What is needed: Whenever the string "chains" turns up in a line below, that line should be copied.

Stored items:
┌──

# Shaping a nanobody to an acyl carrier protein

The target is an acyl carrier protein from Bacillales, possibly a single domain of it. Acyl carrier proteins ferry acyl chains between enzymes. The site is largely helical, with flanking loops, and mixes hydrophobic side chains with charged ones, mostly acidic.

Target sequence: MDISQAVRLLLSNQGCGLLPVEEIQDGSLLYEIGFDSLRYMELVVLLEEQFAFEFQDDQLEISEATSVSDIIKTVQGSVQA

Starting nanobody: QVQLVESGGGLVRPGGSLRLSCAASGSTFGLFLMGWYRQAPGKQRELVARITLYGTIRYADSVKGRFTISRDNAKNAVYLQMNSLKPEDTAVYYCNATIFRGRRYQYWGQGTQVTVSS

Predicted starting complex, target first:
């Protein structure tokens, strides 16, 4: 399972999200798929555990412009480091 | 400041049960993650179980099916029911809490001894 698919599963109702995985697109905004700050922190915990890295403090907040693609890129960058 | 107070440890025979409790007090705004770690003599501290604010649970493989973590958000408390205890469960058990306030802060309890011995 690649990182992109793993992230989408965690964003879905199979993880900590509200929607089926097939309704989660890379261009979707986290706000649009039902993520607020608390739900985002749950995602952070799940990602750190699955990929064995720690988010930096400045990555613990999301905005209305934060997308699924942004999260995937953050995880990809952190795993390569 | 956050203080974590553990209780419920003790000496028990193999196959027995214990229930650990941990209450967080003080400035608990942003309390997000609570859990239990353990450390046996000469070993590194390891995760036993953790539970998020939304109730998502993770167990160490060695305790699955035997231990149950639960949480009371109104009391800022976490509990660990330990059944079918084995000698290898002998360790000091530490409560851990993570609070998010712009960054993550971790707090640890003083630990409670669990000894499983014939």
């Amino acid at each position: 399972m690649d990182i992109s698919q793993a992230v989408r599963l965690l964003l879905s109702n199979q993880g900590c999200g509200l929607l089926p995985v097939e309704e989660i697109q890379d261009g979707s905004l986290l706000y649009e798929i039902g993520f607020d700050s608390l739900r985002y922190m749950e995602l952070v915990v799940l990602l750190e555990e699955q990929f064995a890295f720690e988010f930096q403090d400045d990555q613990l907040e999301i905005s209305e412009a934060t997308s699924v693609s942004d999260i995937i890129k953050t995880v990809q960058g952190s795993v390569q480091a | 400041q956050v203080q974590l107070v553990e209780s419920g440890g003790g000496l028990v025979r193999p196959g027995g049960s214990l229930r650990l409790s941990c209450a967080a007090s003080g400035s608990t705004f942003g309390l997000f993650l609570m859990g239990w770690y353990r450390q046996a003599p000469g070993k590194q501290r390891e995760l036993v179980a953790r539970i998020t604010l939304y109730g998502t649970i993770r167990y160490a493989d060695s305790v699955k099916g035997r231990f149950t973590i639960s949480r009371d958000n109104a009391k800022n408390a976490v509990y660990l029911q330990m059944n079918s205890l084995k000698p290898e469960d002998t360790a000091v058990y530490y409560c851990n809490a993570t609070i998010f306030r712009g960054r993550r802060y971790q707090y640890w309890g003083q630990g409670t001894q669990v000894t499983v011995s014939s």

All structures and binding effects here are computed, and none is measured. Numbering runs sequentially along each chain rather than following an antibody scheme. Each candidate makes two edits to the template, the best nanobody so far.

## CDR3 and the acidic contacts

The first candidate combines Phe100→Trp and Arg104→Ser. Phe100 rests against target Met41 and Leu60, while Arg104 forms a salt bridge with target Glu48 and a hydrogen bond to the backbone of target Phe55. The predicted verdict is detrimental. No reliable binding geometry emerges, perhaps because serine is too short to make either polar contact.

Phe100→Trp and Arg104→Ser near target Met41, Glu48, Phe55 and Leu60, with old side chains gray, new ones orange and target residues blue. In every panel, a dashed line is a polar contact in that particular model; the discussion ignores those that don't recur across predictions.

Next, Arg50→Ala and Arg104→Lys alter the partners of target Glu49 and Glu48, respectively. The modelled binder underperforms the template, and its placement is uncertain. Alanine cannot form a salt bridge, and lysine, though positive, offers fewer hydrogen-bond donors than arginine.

└──
┌──

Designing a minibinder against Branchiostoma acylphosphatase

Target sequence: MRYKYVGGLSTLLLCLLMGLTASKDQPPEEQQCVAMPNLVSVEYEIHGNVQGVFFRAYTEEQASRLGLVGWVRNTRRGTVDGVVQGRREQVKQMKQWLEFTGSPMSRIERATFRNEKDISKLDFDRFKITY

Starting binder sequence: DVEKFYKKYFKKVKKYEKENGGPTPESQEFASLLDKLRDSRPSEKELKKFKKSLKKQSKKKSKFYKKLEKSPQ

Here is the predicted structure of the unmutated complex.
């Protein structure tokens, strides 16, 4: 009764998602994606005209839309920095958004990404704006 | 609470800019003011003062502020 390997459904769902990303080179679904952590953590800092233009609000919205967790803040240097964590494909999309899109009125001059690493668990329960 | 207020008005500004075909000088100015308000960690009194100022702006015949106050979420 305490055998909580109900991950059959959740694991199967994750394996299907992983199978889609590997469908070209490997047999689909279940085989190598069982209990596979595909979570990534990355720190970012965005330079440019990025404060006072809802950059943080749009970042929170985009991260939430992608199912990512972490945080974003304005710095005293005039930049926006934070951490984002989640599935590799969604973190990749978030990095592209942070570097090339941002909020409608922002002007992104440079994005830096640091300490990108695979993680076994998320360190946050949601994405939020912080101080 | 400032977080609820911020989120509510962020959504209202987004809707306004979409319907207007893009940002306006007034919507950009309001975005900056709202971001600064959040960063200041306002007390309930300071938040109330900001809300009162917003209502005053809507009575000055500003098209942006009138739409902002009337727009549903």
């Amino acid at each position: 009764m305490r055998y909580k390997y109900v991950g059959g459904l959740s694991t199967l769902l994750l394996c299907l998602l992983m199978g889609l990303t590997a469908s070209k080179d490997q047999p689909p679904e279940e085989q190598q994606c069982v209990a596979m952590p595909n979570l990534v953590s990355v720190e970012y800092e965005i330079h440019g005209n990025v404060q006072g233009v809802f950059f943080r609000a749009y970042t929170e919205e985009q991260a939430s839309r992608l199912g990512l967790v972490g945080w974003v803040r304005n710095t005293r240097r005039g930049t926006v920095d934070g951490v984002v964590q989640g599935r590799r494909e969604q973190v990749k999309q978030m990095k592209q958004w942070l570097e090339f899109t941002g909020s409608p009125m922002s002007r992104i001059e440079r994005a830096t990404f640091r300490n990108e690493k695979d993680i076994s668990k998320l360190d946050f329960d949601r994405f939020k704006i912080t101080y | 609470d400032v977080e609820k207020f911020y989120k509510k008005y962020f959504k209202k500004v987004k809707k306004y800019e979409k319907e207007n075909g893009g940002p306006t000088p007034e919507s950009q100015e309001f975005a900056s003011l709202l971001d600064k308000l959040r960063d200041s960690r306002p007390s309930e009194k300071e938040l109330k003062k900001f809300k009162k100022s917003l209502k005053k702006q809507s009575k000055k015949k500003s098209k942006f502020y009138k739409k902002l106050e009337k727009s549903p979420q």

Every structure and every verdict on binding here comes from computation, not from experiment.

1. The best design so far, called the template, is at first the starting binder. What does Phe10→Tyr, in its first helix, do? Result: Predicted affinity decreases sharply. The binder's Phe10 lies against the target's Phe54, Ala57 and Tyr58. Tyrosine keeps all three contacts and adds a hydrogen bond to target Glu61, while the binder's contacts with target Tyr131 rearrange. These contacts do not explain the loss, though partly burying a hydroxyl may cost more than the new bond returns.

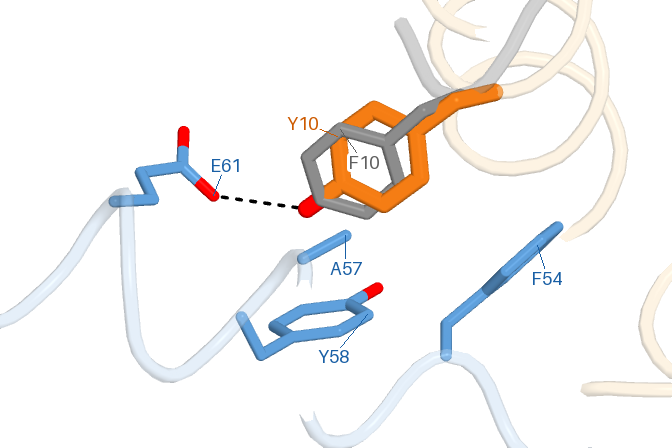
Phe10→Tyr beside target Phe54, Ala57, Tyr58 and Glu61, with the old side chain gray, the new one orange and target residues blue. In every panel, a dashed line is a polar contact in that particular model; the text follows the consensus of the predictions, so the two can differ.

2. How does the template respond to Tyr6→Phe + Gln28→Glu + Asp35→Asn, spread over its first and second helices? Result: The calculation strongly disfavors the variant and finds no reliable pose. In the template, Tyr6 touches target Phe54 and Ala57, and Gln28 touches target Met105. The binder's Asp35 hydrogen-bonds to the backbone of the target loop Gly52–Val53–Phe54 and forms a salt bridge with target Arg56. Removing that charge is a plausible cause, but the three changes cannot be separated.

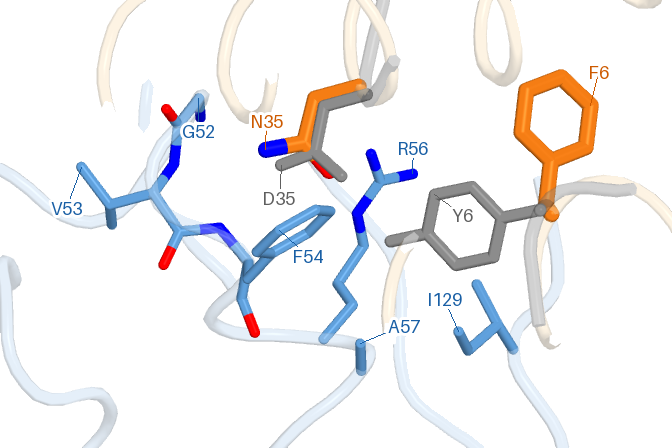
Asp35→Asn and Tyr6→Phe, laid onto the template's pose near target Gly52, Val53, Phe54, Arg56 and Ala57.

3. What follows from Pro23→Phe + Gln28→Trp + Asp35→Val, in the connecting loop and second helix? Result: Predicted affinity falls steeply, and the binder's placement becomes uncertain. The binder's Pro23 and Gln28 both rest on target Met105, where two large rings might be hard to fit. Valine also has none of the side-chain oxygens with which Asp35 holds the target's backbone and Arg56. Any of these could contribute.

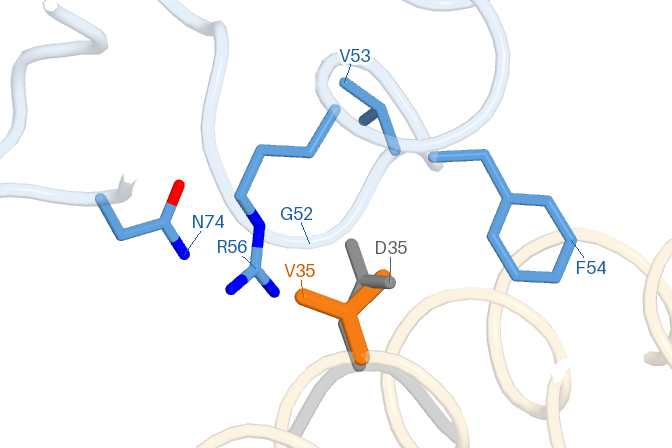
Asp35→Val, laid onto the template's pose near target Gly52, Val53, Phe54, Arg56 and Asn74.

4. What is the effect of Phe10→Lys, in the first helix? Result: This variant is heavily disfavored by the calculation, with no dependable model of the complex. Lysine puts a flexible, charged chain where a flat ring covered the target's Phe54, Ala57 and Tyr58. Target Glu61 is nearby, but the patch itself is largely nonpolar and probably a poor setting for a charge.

└──

Answer section:
The target is an acyl carrier protein from Bacillales, possibly a single domain of it. Acyl carrier proteins ferry acyl chains between enzymes. The site is largely helical, with flanking loops, and mixes hydrophobic side chains with charged ones, mostly acidic.
Phe100→Trp and Arg104→Ser near target Met41, Glu48, Phe55 and Leu60, with old side chains gray, new ones orange and target residues blue. In every panel, a dashed line is a polar contact in that particular model; the discussion ignores those that don't recur across predictions.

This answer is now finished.